Apart from that, there are three treatment options suitable for all dogs:
#1. Use Anti-Inflammatory Medication
One of the best ways to manage seasonal allergies in dogs is through prescribed steroid medications. This type of medication can effectively block seasonal allergic reactions. It can also promote healthy recovery from dermatitis, inflamed eyes, arthritis, etc.
The vet will probably prescribe prednisone for dogs if your pet has seasonal allergies. This steroid medication can help with symptoms like hair loss or skin irritation. Prednisone can also help your dog deal with bronchial lung disease or spinal cord trauma.
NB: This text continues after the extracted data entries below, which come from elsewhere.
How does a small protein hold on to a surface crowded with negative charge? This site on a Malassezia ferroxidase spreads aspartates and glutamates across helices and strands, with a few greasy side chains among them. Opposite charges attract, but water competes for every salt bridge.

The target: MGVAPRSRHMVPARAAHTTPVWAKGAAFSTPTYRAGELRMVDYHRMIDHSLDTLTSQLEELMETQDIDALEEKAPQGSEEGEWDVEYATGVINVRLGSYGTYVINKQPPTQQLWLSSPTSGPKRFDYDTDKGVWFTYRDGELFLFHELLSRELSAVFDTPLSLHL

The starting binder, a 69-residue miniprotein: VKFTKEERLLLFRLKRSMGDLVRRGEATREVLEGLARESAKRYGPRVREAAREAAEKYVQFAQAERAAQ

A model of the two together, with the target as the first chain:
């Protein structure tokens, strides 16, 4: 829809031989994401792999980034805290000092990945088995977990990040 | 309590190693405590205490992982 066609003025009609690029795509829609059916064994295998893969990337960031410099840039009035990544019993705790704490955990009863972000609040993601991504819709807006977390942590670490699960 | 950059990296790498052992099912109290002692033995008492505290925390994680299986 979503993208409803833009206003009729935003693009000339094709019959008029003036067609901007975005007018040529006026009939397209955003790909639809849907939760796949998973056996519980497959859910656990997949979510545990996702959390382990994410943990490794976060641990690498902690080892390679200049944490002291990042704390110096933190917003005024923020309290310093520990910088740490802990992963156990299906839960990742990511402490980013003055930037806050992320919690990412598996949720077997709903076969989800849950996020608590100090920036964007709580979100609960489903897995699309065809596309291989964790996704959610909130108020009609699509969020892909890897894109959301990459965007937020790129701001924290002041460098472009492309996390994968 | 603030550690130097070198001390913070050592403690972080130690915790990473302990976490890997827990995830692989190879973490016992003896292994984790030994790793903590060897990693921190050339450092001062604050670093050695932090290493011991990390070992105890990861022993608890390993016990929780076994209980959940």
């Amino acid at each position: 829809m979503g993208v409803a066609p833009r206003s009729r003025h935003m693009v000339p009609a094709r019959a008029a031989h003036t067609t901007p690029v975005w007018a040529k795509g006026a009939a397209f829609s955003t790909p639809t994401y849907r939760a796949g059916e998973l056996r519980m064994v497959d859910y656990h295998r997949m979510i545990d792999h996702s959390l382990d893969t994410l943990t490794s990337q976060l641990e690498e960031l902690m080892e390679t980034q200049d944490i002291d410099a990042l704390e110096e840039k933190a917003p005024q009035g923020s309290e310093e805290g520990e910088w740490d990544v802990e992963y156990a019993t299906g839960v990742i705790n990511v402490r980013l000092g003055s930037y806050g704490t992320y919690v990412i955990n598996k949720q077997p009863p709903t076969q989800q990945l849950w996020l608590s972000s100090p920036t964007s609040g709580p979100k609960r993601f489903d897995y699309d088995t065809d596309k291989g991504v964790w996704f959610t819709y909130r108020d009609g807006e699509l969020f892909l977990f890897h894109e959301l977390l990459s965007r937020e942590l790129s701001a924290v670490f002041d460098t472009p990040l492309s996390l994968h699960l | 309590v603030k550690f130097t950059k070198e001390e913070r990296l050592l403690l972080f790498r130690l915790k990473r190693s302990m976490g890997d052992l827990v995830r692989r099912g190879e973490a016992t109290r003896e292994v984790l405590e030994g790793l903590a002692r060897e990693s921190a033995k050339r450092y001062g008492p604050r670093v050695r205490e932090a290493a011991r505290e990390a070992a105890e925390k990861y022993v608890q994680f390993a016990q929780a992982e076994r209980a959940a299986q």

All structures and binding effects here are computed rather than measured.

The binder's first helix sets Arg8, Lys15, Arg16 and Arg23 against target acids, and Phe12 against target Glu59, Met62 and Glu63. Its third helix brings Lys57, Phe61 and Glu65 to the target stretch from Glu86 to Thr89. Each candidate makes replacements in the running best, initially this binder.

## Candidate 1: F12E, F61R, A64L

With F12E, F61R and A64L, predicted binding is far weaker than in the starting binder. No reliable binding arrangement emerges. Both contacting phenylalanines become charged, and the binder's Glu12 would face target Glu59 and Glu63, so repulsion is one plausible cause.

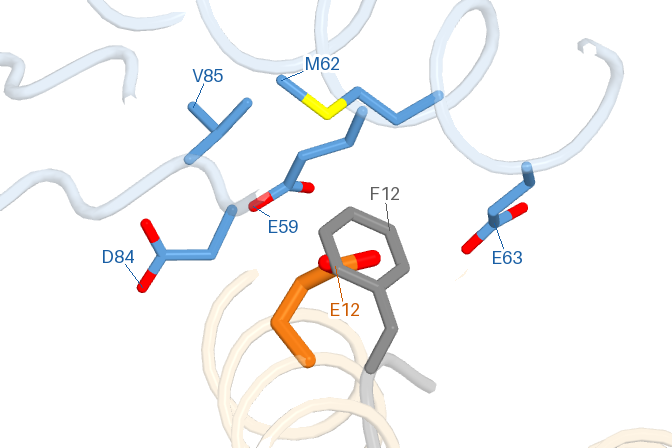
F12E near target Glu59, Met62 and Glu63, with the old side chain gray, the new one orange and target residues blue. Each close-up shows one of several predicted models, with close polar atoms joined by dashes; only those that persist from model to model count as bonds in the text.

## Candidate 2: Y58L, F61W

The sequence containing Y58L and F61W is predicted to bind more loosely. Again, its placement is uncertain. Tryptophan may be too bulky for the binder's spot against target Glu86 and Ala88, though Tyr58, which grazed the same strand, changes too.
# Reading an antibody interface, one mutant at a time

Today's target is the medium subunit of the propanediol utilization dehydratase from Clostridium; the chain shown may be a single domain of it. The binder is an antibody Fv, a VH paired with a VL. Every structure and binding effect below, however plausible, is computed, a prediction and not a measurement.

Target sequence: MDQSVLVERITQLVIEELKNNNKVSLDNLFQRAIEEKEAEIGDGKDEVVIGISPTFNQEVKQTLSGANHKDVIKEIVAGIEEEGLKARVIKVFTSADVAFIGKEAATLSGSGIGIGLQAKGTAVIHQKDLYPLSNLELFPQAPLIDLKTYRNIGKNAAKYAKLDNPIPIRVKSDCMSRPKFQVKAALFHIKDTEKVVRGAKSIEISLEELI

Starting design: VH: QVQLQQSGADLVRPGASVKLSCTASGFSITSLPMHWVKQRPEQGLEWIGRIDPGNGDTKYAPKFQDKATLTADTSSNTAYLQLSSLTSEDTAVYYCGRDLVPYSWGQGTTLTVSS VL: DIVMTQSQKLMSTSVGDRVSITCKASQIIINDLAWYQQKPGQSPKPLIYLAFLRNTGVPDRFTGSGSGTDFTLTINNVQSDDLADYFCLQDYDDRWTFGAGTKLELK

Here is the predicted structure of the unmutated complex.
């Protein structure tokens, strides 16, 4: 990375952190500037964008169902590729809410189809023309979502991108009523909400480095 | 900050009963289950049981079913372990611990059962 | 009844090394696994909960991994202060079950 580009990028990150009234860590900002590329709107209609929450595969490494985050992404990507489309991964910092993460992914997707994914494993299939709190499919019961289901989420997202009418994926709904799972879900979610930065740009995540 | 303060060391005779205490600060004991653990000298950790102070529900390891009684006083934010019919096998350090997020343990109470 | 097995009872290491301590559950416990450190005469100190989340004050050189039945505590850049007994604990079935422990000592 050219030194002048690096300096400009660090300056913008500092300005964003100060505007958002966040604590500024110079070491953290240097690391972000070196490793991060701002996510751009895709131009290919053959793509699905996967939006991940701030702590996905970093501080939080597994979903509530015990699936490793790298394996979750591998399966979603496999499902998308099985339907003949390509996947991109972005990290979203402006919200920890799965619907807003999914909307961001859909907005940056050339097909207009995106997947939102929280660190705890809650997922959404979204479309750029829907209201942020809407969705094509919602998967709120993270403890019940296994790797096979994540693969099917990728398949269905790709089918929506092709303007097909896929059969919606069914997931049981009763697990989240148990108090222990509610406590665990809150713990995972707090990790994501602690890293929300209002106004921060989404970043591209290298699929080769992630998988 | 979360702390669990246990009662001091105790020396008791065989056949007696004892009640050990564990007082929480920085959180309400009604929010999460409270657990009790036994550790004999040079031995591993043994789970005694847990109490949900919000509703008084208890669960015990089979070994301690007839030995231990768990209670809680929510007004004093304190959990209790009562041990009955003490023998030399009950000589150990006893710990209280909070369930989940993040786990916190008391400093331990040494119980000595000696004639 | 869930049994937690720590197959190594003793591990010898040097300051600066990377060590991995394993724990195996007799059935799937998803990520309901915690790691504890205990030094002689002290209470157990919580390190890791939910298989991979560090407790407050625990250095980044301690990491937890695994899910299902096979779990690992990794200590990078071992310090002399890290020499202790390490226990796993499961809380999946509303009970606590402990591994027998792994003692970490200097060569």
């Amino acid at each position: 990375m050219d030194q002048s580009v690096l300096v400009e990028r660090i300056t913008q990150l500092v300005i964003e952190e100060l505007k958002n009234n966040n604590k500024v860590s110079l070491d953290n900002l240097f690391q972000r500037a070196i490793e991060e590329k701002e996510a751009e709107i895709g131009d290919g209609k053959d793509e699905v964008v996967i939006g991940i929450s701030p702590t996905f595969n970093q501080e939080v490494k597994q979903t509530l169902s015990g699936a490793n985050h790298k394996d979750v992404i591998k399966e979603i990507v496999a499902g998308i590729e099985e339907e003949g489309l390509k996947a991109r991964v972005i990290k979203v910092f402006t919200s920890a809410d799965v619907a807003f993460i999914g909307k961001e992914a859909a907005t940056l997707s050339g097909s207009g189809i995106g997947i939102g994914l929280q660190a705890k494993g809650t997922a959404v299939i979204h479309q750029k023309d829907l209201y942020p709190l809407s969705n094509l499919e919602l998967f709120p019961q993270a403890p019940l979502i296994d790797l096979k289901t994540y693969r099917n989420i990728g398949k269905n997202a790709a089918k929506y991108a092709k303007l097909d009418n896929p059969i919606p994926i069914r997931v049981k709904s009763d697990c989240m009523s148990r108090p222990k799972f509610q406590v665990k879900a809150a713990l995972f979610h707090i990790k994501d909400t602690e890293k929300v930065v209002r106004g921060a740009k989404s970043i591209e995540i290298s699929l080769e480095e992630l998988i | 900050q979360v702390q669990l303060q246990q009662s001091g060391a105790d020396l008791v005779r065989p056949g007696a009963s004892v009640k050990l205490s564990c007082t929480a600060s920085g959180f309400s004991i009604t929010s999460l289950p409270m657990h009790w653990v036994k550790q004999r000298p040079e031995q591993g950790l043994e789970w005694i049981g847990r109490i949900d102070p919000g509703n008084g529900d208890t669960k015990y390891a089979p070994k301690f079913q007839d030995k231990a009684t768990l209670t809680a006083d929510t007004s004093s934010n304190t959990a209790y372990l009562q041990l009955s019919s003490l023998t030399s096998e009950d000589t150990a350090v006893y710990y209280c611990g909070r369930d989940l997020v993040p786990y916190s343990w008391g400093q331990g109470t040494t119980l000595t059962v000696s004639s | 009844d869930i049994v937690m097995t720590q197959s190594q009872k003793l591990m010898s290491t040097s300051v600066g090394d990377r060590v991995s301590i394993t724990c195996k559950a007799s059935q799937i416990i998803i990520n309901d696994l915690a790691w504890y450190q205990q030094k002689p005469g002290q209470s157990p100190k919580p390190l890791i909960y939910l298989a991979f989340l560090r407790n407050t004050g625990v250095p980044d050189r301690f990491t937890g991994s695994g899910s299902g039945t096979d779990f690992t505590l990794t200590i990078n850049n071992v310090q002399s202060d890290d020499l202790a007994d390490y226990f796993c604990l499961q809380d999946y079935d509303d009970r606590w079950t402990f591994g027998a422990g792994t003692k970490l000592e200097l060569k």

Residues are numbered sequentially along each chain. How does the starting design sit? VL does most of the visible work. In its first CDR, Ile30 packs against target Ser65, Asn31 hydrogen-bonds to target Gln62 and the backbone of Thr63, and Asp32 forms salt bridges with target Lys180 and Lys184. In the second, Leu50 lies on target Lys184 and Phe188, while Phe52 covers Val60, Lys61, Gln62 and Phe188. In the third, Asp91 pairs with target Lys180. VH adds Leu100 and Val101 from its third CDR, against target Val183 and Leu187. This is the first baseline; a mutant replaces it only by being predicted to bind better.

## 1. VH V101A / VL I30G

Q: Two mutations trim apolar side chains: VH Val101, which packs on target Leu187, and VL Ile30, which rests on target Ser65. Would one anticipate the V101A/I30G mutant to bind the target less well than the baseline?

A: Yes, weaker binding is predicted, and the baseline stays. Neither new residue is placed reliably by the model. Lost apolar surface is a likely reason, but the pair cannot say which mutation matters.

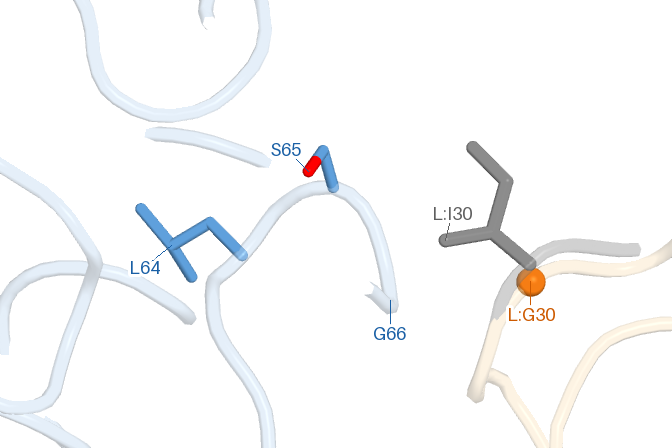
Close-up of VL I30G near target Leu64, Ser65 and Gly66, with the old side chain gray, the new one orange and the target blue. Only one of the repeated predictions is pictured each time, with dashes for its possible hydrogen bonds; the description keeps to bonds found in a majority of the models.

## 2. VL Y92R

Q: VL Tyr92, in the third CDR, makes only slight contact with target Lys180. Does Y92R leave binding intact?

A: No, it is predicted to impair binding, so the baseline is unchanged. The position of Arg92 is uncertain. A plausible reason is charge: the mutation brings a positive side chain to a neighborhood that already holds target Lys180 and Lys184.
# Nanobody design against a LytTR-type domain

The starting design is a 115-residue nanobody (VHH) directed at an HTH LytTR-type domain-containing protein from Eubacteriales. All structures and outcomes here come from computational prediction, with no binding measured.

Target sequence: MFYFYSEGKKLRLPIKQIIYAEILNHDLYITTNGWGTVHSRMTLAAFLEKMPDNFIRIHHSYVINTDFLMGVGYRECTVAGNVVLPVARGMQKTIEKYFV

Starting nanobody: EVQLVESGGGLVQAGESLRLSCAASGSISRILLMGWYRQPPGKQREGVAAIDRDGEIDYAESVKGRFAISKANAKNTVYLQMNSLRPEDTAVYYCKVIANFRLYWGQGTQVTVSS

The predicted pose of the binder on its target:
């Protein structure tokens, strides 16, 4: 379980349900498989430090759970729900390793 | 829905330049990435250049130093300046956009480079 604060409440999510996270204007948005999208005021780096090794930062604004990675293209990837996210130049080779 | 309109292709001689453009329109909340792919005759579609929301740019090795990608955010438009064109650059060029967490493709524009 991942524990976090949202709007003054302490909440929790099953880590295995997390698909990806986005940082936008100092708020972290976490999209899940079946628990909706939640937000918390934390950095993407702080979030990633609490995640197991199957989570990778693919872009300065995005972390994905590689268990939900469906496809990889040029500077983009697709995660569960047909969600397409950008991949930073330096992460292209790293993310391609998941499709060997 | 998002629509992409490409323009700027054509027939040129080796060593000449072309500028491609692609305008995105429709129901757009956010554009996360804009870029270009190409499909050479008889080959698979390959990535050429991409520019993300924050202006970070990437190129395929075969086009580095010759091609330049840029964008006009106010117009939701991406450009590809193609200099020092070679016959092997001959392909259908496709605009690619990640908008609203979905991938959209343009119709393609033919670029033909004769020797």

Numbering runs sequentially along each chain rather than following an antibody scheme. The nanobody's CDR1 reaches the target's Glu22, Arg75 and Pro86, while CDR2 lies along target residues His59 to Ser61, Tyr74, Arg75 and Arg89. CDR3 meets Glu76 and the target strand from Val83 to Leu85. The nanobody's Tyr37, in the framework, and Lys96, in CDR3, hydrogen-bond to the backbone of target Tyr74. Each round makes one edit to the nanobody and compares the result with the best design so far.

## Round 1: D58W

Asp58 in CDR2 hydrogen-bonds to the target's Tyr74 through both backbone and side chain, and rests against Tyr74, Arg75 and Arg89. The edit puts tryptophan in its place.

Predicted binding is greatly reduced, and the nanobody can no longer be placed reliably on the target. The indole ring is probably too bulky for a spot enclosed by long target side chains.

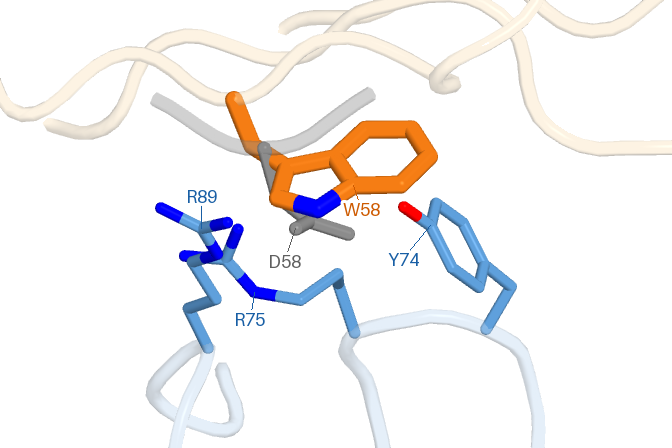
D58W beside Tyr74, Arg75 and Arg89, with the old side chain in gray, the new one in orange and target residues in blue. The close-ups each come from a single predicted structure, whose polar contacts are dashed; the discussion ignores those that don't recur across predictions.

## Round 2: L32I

However, there are some side effects of prednisone use. According to PetCareRx, prednisone has unfortunately been linked to weight gain, increased hunger, unquenchable thirst, excessive panting, vomiting, etc.
Since the drug can weaken the dog’s immunity, they can sometimes develop inflammatory bowel disease, kidney disease, and urinary tract infections. That’s why you should get a vet’s advice before giving prednisone to your pet.
#2. Add Natural Supplements
You can rely on natural dietary supplements if you don’t want to risk your dog’s health by giving them medications. Yes, you can treat your pet’s seasonal allergies with everyday nutrition. Examples include the following:
- Omega-3 and Omega-6 oils
- Fatty acid and fish oil
- Coconut oil
- Drinking lots of water
- Taking dog supplements for better nutrition
These can help reduce the effects of environmental allergens during allergy season. If your allergic munchkin gets a healthy supply of these supplements daily, it’ll reduce itchiness and promote skin health.
You can also rely on therapeutic dog foods. These are usually formulated to help your dog with skin allergies. Overall, natural supplements can surely replace the need for any medication.
#3. Limiting Exposure to Allergens
A holistic way to reduce your munchkin’s seasonal allergies is by avoiding allergens altogether. You can limit their exposure with these tactics:
- Wash the bedding in hot, soapy water every week.
- Keep carpets and couches vacuumed regularly.
- Use a high-efficiency air filter.
- Wash their chew and plush toys every other day.
- Use antibacterial or antifungal shampoos, wipes, ointments, sprays, etc.
Unfortunately, these won’t eliminate all airborne allergens, especially pollen. That’s why it might not be the perfect solution for your dog.
In conclusion, your furball is susceptible to allergies during the fall and spring seasons. While it is uncommon for canines to have this, it’s somewhat easy to treat. All you have to do is limit their exposure, feed them supplements, or use medications. But before doing that, you shouldn’t forget to consult a vet.